# WHAT YOU ARE ASKED TO DO
Pick out the lines below that include the string "equally".
****************************************
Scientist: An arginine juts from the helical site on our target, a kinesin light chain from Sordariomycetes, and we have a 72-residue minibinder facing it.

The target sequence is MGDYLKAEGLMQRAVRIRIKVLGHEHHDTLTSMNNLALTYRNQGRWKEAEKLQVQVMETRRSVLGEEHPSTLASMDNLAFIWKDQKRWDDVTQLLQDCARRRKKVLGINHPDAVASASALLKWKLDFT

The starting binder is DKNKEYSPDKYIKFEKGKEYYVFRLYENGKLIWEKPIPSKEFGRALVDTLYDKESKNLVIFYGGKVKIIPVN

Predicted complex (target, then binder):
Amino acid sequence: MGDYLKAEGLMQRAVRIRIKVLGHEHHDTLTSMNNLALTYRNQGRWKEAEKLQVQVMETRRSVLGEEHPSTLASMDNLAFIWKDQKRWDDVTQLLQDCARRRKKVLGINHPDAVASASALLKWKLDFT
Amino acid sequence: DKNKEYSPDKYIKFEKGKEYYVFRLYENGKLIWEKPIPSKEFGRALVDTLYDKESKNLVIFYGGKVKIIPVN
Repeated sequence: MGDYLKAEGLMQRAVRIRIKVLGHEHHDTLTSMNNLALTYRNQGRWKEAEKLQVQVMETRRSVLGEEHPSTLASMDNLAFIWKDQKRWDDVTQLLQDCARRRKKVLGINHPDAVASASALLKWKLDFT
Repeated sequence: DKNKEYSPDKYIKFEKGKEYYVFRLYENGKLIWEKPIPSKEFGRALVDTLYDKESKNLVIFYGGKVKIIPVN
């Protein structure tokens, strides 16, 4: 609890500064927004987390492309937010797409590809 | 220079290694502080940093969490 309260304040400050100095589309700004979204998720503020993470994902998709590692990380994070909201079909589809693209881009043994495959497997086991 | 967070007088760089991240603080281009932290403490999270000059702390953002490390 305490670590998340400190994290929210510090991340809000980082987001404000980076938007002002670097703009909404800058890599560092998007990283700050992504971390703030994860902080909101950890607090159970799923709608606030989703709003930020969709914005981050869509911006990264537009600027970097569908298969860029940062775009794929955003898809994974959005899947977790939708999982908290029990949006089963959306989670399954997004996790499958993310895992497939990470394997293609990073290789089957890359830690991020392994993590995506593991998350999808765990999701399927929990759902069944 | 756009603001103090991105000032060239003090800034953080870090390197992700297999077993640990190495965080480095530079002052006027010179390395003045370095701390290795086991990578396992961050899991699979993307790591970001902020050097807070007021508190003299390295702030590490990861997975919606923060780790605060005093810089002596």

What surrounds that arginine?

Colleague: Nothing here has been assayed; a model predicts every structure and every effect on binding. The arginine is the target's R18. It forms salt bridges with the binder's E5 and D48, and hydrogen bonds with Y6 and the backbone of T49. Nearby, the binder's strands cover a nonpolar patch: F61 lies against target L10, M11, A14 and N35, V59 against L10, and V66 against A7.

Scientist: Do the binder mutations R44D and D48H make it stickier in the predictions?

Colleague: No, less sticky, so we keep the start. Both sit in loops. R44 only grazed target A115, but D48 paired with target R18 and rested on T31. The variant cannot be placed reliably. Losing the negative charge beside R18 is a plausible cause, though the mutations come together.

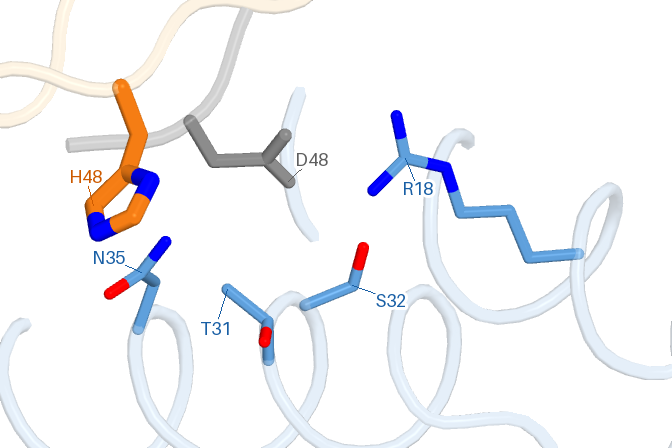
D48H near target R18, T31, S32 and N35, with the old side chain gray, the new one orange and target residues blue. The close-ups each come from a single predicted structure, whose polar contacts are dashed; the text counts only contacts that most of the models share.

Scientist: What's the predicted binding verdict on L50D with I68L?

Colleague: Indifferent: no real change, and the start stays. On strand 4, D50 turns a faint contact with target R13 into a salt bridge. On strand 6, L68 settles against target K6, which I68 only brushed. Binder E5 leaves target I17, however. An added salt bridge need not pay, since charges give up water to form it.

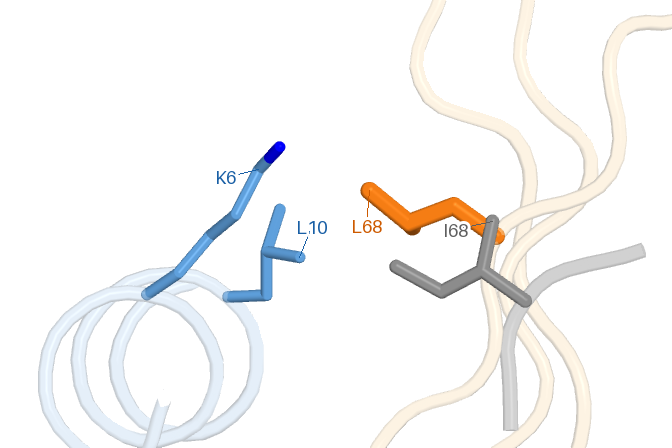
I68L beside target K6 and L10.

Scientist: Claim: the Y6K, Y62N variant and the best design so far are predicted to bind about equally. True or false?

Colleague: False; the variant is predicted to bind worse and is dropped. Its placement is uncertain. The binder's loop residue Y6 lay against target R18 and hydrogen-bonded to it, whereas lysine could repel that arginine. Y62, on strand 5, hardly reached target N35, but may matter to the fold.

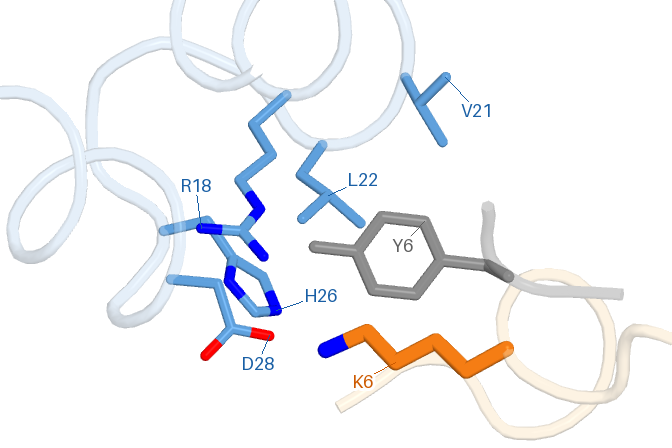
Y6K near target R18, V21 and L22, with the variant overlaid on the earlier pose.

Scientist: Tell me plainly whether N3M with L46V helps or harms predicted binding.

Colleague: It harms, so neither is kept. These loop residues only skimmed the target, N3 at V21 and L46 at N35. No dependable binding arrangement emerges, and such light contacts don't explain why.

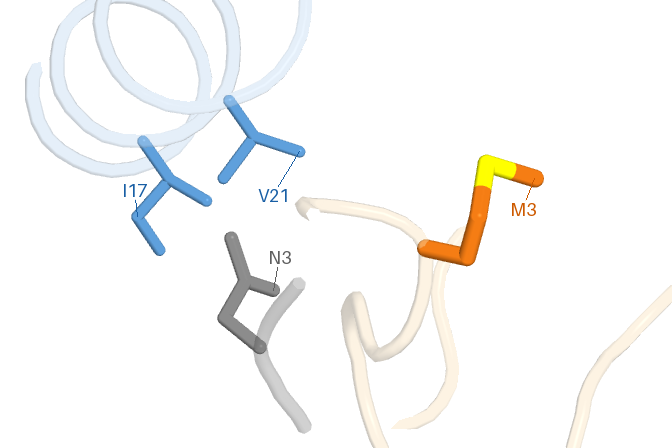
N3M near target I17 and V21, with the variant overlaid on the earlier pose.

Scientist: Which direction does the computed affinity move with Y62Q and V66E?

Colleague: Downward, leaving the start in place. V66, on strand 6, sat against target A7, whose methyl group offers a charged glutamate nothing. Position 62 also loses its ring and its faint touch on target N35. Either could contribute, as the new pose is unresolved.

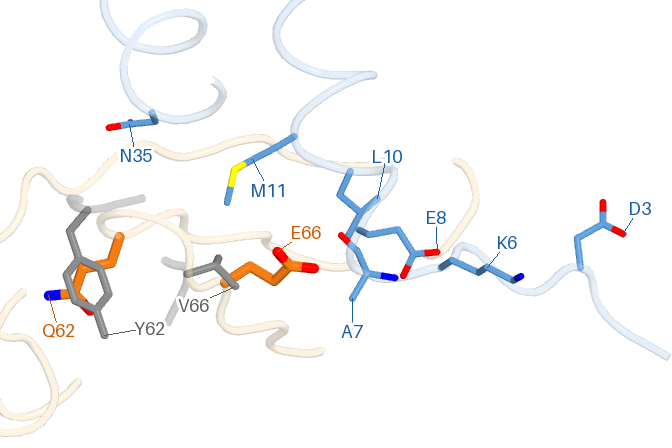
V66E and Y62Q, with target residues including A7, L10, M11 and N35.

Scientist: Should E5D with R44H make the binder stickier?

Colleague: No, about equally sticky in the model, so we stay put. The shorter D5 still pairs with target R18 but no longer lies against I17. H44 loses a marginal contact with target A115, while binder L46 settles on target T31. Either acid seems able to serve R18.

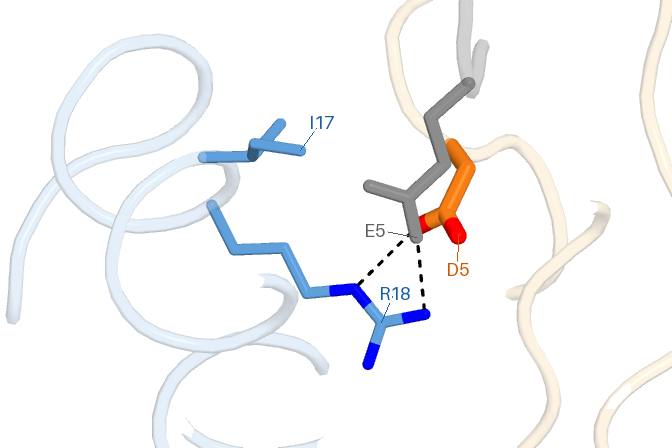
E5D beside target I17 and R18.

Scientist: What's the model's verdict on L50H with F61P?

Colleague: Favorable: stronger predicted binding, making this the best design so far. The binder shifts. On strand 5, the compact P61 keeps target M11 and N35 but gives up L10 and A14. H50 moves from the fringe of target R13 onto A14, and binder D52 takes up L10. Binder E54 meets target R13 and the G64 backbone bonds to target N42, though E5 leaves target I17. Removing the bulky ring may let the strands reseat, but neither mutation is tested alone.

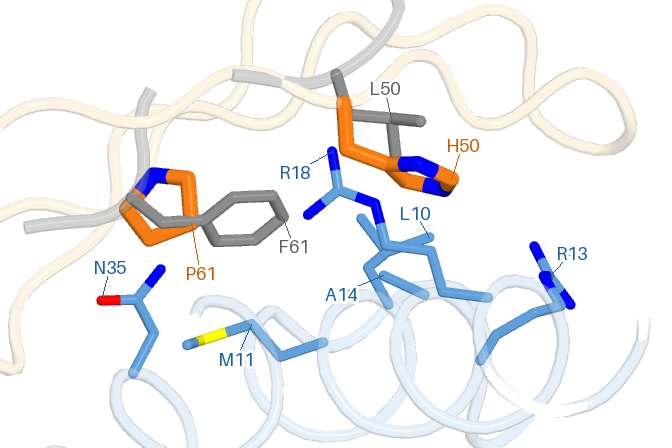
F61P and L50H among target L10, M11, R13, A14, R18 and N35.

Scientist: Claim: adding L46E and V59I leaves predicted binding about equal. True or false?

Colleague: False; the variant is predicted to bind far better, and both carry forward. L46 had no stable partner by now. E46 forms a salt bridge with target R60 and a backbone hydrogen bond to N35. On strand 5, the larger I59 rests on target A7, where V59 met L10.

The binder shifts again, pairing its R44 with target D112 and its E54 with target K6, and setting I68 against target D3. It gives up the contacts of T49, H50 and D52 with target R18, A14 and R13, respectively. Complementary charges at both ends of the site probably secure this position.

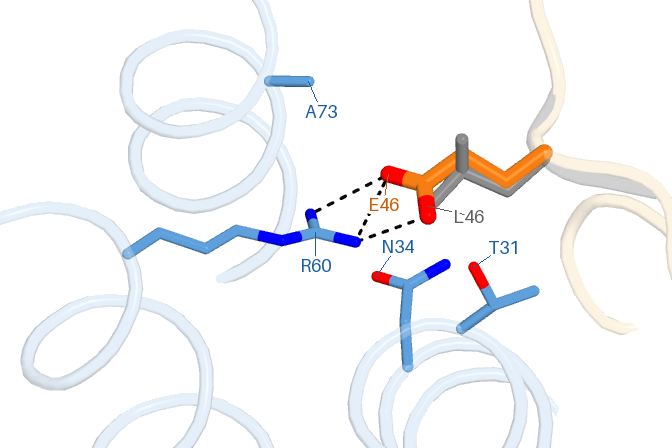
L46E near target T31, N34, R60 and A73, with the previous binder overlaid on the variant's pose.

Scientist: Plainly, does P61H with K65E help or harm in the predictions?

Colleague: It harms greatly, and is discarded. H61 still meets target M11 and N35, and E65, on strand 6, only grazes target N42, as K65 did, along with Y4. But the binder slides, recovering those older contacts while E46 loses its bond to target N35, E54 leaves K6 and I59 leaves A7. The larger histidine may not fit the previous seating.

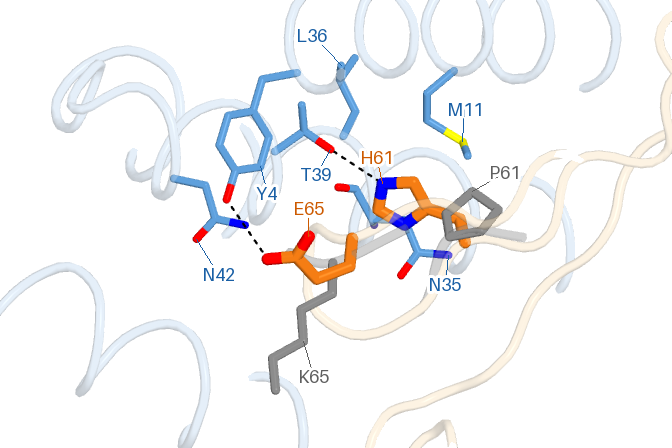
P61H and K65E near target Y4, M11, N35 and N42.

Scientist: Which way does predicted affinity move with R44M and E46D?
****************************************
# SOLUTION
Scientist: Claim: the Y6K, Y62N variant and the best design so far are predicted to bind about equally. True or false?
Colleague: No, about equally sticky in the model, so we stay put. The shorter D5 still pairs with target R18 but no longer lies against I17. H44 loses a marginal contact with target A115, while binder L46 settles on target T31. Either acid seems able to serve R18.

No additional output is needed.